(Extracted data entries)
=======

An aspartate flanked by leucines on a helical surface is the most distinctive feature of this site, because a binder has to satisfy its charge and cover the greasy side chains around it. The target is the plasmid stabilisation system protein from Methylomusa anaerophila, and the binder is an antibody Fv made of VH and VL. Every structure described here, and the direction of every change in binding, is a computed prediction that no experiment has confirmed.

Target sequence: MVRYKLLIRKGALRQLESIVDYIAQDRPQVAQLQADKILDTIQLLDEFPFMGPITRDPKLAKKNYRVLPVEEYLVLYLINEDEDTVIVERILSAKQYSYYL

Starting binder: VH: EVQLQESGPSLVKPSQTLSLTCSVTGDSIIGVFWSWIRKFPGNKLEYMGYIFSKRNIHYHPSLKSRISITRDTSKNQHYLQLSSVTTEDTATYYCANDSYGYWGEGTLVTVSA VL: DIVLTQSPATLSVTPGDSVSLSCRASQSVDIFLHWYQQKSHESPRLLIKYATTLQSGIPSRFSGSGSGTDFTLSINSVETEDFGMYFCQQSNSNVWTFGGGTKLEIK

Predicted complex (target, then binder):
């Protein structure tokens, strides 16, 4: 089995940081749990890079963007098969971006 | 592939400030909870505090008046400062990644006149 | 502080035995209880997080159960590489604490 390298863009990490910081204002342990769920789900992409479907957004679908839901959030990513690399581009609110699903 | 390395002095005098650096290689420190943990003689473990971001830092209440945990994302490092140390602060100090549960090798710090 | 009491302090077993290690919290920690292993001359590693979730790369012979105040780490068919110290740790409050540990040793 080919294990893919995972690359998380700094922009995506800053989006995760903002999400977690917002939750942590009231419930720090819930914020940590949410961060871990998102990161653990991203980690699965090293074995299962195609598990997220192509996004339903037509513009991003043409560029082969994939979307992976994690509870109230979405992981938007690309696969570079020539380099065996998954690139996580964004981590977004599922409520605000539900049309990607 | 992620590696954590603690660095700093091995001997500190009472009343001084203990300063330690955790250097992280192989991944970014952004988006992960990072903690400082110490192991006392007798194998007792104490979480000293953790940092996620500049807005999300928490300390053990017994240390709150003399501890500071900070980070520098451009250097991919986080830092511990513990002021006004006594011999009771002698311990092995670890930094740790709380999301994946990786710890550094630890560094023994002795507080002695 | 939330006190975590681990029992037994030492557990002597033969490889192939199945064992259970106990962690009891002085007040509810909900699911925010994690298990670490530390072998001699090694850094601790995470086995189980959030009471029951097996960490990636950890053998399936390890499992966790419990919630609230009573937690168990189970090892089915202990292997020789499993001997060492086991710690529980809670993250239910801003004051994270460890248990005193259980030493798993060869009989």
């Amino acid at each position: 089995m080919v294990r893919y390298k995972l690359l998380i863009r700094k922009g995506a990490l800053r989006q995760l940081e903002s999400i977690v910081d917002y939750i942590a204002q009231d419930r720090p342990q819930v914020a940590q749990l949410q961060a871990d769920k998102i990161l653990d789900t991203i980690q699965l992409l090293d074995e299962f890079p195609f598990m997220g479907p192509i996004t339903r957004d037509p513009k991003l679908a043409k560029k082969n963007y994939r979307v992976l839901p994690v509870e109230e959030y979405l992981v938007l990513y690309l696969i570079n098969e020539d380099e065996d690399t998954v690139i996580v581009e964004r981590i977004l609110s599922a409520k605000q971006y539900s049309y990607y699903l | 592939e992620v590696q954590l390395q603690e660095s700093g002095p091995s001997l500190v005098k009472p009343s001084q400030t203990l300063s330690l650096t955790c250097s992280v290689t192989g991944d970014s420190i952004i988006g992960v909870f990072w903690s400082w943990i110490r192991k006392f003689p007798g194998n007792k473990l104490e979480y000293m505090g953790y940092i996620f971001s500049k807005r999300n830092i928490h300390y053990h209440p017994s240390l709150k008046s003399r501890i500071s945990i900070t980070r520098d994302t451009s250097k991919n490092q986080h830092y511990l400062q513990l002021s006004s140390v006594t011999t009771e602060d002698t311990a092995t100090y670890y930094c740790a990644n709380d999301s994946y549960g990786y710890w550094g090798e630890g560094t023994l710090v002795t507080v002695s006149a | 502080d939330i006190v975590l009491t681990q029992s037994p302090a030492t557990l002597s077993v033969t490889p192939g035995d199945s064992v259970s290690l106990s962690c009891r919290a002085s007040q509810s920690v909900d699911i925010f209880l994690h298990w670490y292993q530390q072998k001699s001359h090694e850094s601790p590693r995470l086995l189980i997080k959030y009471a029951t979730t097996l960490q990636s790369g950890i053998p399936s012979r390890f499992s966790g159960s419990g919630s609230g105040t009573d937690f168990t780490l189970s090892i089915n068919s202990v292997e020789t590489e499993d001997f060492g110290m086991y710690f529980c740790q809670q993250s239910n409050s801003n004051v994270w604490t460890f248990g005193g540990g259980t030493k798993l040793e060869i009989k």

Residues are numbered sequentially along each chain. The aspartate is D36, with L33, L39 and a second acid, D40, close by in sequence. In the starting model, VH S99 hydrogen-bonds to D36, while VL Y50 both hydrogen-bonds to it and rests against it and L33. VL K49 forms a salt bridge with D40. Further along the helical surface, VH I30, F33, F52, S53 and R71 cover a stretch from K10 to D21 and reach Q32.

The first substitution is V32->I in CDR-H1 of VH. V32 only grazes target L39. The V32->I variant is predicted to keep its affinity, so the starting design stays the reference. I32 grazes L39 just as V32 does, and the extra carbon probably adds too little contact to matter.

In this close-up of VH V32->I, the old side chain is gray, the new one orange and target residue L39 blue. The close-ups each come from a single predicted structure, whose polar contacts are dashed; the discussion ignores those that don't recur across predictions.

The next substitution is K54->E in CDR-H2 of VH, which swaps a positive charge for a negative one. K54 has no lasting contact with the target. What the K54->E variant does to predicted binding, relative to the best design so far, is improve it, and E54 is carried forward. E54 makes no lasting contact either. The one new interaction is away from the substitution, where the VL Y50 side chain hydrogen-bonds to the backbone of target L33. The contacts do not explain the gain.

=======

Work request:
Output the entire set of records exactly as shown.

Expected answer:
An aspartate flanked by leucines on a helical surface is the most distinctive feature of this site, because a binder has to satisfy its charge and cover the greasy side chains around it. The target is the plasmid stabilisation system protein from Methylomusa anaerophila, and the binder is an antibody Fv made of VH and VL. Every structure described here, and the direction of every change in binding, is a computed prediction that no experiment has confirmed.

Target sequence: MVRYKLLIRKGALRQLESIVDYIAQDRPQVAQLQADKILDTIQLLDEFPFMGPITRDPKLAKKNYRVLPVEEYLVLYLINEDEDTVIVERILSAKQYSYYL

Starting binder: VH: EVQLQESGPSLVKPSQTLSLTCSVTGDSIIGVFWSWIRKFPGNKLEYMGYIFSKRNIHYHPSLKSRISITRDTSKNQHYLQLSSVTTEDTATYYCANDSYGYWGEGTLVTVSA VL: DIVLTQSPATLSVTPGDSVSLSCRASQSVDIFLHWYQQKSHESPRLLIKYATTLQSGIPSRFSGSGSGTDFTLSINSVETEDFGMYFCQQSNSNVWTFGGGTKLEIK

Predicted complex (target, then binder):
């Protein structure tokens, strides 16, 4: 089995940081749990890079963007098969971006 | 592939400030909870505090008046400062990644006149 | 502080035995209880997080159960590489604490 390298863009990490910081204002342990769920789900992409479907957004679908839901959030990513690399581009609110699903 | 390395002095005098650096290689420190943990003689473990971001830092209440945990994302490092140390602060100090549960090798710090 | 009491302090077993290690919290920690292993001359590693979730790369012979105040780490068919110290740790409050540990040793 080919294990893919995972690359998380700094922009995506800053989006995760903002999400977690917002939750942590009231419930720090819930914020940590949410961060871990998102990161653990991203980690699965090293074995299962195609598990997220192509996004339903037509513009991003043409560029082969994939979307992976994690509870109230979405992981938007690309696969570079020539380099065996998954690139996580964004981590977004599922409520605000539900049309990607 | 992620590696954590603690660095700093091995001997500190009472009343001084203990300063330690955790250097992280192989991944970014952004988006992960990072903690400082110490192991006392007798194998007792104490979480000293953790940092996620500049807005999300928490300390053990017994240390709150003399501890500071900070980070520098451009250097991919986080830092511990513990002021006004006594011999009771002698311990092995670890930094740790709380999301994946990786710890550094630890560094023994002795507080002695 | 939330006190975590681990029992037994030492557990002597033969490889192939199945064992259970106990962690009891002085007040509810909900699911925010994690298990670490530390072998001699090694850094601790995470086995189980959030009471029951097996960490990636950890053998399936390890499992966790419990919630609230009573937690168990189970090892089915202990292997020789499993001997060492086991710690529980809670993250239910801003004051994270460890248990005193259980030493798993060869009989």
């Amino acid at each position: 089995m080919v294990r893919y390298k995972l690359l998380i863009r700094k922009g995506a990490l800053r989006q995760l940081e903002s999400i977690v910081d917002y939750i942590a204002q009231d419930r720090p342990q819930v914020a940590q749990l949410q961060a871990d769920k998102i990161l653990d789900t991203i980690q699965l992409l090293d074995e299962f890079p195609f598990m997220g479907p192509i996004t339903r957004d037509p513009k991003l679908a043409k560029k082969n963007y994939r979307v992976l839901p994690v509870e109230e959030y979405l992981v938007l990513y690309l696969i570079n098969e020539d380099e065996d690399t998954v690139i996580v581009e964004r981590i977004l609110s599922a409520k605000q971006y539900s049309y990607y699903l | 592939e992620v590696q954590l390395q603690e660095s700093g002095p091995s001997l500190v005098k009472p009343s001084q400030t203990l300063s330690l650096t955790c250097s992280v290689t192989g991944d970014s420190i952004i988006g992960v909870f990072w903690s400082w943990i110490r192991k006392f003689p007798g194998n007792k473990l104490e979480y000293m505090g953790y940092i996620f971001s500049k807005r999300n830092i928490h300390y053990h209440p017994s240390l709150k008046s003399r501890i500071s945990i900070t980070r520098d994302t451009s250097k991919n490092q986080h830092y511990l400062q513990l002021s006004s140390v006594t011999t009771e602060d002698t311990a092995t100090y670890y930094c740790a990644n709380d999301s994946y549960g990786y710890w550094g090798e630890g560094t023994l710090v002795t507080v002695s006149a | 502080d939330i006190v975590l009491t681990q029992s037994p302090a030492t557990l002597s077993v033969t490889p192939g035995d199945s064992v259970s290690l106990s962690c009891r919290a002085s007040q509810s920690v909900d699911i925010f209880l994690h298990w670490y292993q530390q072998k001699s001359h090694e850094s601790p590693r995470l086995l189980i997080k959030y009471a029951t979730t097996l960490q990636s790369g950890i053998p399936s012979r390890f499992s966790g159960s419990g919630s609230g105040t009573d937690f168990t780490l189970s090892i089915n068919s202990v292997e020789t590489e499993d001997f060492g110290m086991y710690f529980c740790q809670q993250s239910n409050s801003n004051v994270w604490t460890f248990g005193g540990g259980t030493k798993l040793e060869i009989k």

Residues are numbered sequentially along each chain. The aspartate is D36, with L33, L39 and a second acid, D40, close by in sequence. In the starting model, VH S99 hydrogen-bonds to D36, while VL Y50 both hydrogen-bonds to it and rests against it and L33. VL K49 forms a salt bridge with D40. Further along the helical surface, VH I30, F33, F52, S53 and R71 cover a stretch from K10 to D21 and reach Q32.

The first substitution is V32->I in CDR-H1 of VH. V32 only grazes target L39. The V32->I variant is predicted to keep its affinity, so the starting design stays the reference. I32 grazes L39 just as V32 does, and the extra carbon probably adds too little contact to matter.

In this close-up of VH V32->I, the old side chain is gray, the new one orange and target residue L39 blue. The close-ups each come from a single predicted structure, whose polar contacts are dashed; the discussion ignores those that don't recur across predictions.

The next substitution is K54->E in CDR-H2 of VH, which swaps a positive charge for a negative one. K54 has no lasting contact with the target. What the K54->E variant does to predicted binding, relative to the best design so far, is improve it, and E54 is carried forward. E54 makes no lasting contact either. The one new interaction is away from the substitution, where the VL Y50 side chain hydrogen-bonds to the backbone of target L33. The contacts do not explain the gain.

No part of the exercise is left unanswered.